Chuuya silahı iyice kadının çenesine bastırırken mavi gözleri faltaşı gibi açılmıştı. Kadın ise kekeleyerek konuşmaya çalışıyordu.

" B..ben bir şey yapmadım. O k..kayboldu. "

" Ne demek kayboldu? Yalan söyleme bana! "

" Yemin ederim! Yemin ederim. B..bir gün sabah uyandım ve y..yoktu. İnan bana oğl..lum. "

Chuuya sinirle silahını kaldırdı ve arka tarafını annesinin alnına vurdu.

" Bana oğlum deme! Babama ne yaptığını söyleyene kadar seni rahat bırakmam. Gerekirse öldürürüm, çekinmem. Tıpkı ben her işkenceyi çekeyim diye beni yurda gönderirken çekinmediğin gibi. Acımasız oldum ben, insan öldürmekten çekinmiyorum biliyor musun? Hele ki o insan canımı yaktı ise asla çekinmem duydun mu beni? "
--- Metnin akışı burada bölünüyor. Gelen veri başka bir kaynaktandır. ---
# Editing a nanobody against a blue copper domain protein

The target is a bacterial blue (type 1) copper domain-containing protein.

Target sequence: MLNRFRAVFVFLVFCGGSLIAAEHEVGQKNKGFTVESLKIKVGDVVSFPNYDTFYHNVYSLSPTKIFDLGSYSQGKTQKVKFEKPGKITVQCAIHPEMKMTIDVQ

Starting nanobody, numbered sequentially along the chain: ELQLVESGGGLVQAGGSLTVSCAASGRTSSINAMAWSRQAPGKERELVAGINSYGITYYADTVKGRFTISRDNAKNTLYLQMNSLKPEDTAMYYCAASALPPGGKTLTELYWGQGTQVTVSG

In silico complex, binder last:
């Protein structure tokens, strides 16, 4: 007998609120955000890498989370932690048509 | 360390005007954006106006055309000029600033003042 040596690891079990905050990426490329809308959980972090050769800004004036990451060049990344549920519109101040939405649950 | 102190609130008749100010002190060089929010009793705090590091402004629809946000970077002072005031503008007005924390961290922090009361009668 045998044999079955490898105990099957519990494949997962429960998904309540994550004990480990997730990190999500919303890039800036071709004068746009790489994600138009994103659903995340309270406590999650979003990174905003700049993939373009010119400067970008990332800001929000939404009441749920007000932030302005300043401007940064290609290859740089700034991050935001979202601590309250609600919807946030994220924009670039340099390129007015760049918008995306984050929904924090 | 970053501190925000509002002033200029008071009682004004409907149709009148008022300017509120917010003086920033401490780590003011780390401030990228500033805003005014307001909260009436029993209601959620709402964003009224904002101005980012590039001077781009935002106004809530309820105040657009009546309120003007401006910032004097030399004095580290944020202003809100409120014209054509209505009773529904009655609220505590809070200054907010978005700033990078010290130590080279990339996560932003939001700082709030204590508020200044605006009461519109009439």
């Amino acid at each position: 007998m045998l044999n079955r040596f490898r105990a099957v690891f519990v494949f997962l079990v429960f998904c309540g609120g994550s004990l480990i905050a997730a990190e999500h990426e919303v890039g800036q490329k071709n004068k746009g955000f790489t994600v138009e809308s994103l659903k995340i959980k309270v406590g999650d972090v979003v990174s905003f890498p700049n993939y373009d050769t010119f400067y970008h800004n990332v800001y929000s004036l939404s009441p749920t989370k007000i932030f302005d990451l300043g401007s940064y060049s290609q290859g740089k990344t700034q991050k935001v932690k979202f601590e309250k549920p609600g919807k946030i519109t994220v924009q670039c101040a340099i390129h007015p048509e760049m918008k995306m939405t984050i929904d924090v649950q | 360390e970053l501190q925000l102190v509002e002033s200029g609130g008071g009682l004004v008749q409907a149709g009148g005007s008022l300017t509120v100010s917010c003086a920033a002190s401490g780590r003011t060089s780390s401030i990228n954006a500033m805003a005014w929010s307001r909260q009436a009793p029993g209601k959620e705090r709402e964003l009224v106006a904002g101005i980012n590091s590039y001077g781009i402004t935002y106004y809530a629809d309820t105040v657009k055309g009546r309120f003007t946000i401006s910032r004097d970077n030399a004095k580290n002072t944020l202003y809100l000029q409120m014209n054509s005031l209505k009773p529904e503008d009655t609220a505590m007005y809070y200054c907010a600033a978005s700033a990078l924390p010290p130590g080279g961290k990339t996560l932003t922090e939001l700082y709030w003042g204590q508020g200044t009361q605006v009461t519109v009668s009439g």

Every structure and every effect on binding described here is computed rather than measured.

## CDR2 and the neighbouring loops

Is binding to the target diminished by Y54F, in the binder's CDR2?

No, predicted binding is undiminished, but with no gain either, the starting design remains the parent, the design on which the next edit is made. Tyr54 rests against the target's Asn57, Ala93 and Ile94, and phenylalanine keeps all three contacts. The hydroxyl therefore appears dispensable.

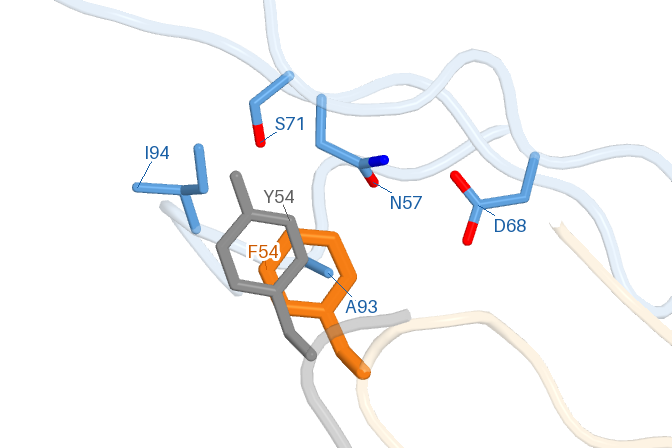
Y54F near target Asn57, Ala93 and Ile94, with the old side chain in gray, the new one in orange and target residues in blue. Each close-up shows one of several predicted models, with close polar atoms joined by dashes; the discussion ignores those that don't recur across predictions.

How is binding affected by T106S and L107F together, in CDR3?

" Chuuya. Bir an önce buradan çıksak iyi olur. Francis'in leşini ve anneni de alıp gitmeliyiz. Daha sonrasında burayı hallederiz. Şuan burada durmamız sağlıklı değil. "

Ranpo bunları tane tane söylerken Chuuya sustu. Yaklaşık yarım saat sonra tıpkı planladıkları gibi minibüstelerdi.